Последнее представление сочиненного отцом пуримшпиля состоялось у нас дома. Был солнечный апрельский день, по мостовой бежали ручейки талой воды, переливаясь стеклярусным блеском. Из спальни родителей вынесли всю мебель, кроме встроенных шкафов. Окна открыли нараспашку, и шоколадно‑коричневые шторы с узором из голубых гардений колыхались на ветру. Задернутые шторы служили фоном спектакля, закрывая вид из окна на задний двор нашего дома, кривые сосны и чугунную остроконечную ограду Института атомной энергии.

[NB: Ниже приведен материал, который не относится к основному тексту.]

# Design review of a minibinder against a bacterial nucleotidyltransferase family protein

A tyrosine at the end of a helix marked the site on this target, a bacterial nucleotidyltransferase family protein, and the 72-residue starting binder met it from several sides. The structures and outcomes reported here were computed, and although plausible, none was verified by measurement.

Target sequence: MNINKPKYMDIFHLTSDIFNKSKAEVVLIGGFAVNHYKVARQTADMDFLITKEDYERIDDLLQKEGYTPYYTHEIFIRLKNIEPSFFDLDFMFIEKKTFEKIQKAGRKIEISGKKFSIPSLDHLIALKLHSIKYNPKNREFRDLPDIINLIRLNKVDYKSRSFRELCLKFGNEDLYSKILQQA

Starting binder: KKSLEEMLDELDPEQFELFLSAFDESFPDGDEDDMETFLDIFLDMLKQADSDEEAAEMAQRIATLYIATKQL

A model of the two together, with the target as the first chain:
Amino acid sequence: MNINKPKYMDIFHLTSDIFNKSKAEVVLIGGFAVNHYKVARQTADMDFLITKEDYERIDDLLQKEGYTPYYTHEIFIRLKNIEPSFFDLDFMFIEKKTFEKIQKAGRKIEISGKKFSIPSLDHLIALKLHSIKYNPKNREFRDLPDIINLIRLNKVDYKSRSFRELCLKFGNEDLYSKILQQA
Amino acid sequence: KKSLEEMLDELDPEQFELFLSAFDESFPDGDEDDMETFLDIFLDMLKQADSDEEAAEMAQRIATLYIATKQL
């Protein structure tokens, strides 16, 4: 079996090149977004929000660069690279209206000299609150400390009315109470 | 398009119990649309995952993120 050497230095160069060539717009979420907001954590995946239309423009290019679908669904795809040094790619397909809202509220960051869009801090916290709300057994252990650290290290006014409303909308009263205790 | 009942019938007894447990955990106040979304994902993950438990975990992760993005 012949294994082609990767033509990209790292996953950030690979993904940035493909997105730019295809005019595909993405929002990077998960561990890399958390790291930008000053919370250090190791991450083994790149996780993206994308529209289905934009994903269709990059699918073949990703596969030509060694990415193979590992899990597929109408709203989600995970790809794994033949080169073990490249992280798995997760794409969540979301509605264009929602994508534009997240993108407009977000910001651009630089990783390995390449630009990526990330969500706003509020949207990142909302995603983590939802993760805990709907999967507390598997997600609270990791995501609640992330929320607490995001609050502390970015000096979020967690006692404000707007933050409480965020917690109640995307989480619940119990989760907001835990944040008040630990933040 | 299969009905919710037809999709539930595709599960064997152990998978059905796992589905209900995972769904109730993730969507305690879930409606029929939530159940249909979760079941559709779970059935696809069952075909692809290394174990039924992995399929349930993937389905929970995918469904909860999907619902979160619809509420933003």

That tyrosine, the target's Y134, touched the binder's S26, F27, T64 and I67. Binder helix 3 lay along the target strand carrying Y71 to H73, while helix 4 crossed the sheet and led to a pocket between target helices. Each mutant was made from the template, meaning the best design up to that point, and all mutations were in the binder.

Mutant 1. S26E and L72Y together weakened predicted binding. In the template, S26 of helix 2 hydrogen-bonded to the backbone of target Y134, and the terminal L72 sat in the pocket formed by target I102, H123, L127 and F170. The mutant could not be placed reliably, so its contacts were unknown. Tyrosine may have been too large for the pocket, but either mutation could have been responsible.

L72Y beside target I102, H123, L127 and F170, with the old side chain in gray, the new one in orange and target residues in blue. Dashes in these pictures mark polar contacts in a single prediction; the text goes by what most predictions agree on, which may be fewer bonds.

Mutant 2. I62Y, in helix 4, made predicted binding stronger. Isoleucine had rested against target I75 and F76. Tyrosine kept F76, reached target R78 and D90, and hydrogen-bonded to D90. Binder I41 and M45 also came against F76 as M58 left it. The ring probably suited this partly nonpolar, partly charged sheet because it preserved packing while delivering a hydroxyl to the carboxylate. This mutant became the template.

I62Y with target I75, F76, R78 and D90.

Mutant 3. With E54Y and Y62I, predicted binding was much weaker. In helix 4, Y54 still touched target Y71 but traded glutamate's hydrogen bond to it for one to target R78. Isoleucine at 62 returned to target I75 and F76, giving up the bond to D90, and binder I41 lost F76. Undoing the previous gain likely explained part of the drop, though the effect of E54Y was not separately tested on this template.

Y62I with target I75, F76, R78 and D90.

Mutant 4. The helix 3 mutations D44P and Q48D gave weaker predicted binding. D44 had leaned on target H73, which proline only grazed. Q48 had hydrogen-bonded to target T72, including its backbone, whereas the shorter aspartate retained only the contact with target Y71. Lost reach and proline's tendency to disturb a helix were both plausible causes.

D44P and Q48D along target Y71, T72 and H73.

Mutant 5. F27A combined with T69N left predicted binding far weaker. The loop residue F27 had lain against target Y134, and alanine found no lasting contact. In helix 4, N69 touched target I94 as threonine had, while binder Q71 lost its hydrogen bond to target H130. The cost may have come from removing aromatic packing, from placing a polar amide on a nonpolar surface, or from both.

В комнату набилось человек пятьдесят. Спектакль заснял на видео молодой американский дипломат, мускулистый, рыжеволосый, с длинными белесыми ресницами. Такие нередко работают в секретных службах. Его молодая жена восторженно рассказывала отказникам о том, какой роскошный выбор товаров ждет их в американских супермаркетах. Уже потом, в Америке, нам передадут кассету с видеозаписью пуримшпиля, которая сохранилась в нашем иммигрантском семейном архиве. Когда на экране актеры кланяются публике, публика аплодирует и моего отца вызывают на сцену, я начинаю задыхаться от слез. На отце небесно‑синий костюм, синяя бархатная ермолка и очки в тяжелой роговой оправе. Вместе со всей труппой он отплясывает фрейлехс и по‑шагаловски взлетает над паркетом спальни, превращенным в сцену. Отец измучен годами травли и отказа, но среди этих молодых еврейских актеров и музыкантов он кажется невероятно счастливым. Он танцует сначала с Эсфирью, потом с царицей Вашти и целует актеров и актрис на сцене, будто родных детей. Отказник, сочиняющий пьесы для отказников; танцующий изгой‑отказник среди танцующих детей отказа.